Problem
Repeat exactly, and only, the lines below starting at the line that contains "All structures and" and ending at the line that contains "D99->N is shown", inclusive of both.

•••••

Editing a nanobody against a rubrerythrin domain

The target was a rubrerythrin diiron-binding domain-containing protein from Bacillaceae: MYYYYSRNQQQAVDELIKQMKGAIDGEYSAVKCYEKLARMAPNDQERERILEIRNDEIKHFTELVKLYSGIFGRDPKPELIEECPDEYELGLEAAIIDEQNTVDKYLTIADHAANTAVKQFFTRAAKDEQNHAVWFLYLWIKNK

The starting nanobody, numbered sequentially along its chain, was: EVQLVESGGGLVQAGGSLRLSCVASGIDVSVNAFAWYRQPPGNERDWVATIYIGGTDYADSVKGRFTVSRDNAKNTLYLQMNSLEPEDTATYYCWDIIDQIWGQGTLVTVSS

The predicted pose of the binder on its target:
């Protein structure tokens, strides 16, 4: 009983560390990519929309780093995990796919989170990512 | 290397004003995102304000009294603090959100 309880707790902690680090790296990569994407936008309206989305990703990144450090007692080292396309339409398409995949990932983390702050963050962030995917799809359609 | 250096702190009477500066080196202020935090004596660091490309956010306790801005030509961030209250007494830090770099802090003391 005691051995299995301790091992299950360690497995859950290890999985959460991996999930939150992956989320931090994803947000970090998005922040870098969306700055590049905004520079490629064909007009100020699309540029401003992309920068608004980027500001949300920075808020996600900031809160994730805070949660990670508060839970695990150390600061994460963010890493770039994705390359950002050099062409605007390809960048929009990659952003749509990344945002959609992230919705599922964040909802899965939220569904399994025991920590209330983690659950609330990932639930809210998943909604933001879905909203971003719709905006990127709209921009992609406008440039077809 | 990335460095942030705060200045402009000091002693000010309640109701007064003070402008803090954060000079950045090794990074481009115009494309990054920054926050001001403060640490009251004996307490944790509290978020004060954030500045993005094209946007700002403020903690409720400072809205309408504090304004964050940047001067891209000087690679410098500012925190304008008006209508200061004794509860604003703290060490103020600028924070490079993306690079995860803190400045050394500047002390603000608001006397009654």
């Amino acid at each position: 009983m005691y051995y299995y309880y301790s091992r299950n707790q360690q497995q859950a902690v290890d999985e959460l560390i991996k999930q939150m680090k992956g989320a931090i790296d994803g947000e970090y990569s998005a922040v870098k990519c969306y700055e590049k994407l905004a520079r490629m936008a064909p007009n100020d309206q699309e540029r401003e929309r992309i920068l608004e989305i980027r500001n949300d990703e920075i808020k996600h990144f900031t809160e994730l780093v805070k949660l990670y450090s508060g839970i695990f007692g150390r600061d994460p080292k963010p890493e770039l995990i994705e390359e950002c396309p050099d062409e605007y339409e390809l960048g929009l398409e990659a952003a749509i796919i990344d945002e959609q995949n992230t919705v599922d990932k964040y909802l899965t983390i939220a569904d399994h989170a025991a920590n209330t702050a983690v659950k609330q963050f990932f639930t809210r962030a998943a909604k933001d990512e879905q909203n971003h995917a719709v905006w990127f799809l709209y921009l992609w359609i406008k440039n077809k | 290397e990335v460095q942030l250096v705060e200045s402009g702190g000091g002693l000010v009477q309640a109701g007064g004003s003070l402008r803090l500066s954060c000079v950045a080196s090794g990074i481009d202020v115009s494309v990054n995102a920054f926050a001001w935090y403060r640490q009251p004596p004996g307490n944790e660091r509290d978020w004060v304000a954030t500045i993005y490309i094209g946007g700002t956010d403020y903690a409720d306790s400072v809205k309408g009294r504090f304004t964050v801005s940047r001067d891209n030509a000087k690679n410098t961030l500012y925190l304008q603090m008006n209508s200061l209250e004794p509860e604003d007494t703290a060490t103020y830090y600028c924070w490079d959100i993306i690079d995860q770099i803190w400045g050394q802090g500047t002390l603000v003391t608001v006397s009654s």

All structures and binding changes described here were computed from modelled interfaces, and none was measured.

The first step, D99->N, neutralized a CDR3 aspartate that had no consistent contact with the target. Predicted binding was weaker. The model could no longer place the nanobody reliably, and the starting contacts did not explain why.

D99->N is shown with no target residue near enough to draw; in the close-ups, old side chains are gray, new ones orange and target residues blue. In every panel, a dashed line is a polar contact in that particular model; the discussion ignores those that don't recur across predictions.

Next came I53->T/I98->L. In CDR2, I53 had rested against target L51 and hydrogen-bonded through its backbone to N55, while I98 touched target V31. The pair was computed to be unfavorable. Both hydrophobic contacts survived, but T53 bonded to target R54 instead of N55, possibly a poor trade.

•••••

Output of the task
All structures and binding changes described here were computed from modelled interfaces, and none was measured.

The first step, D99->N, neutralized a CDR3 aspartate that had no consistent contact with the target. Predicted binding was weaker. The model could no longer place the nanobody reliably, and the starting contacts did not explain why.

D99->N is shown with no target residue near enough to draw; in the close-ups, old side chains are gray, new ones orange and target residues blue. In every panel, a dashed line is a polar contact in that particular model; the discussion ignores those that don't recur across predictions.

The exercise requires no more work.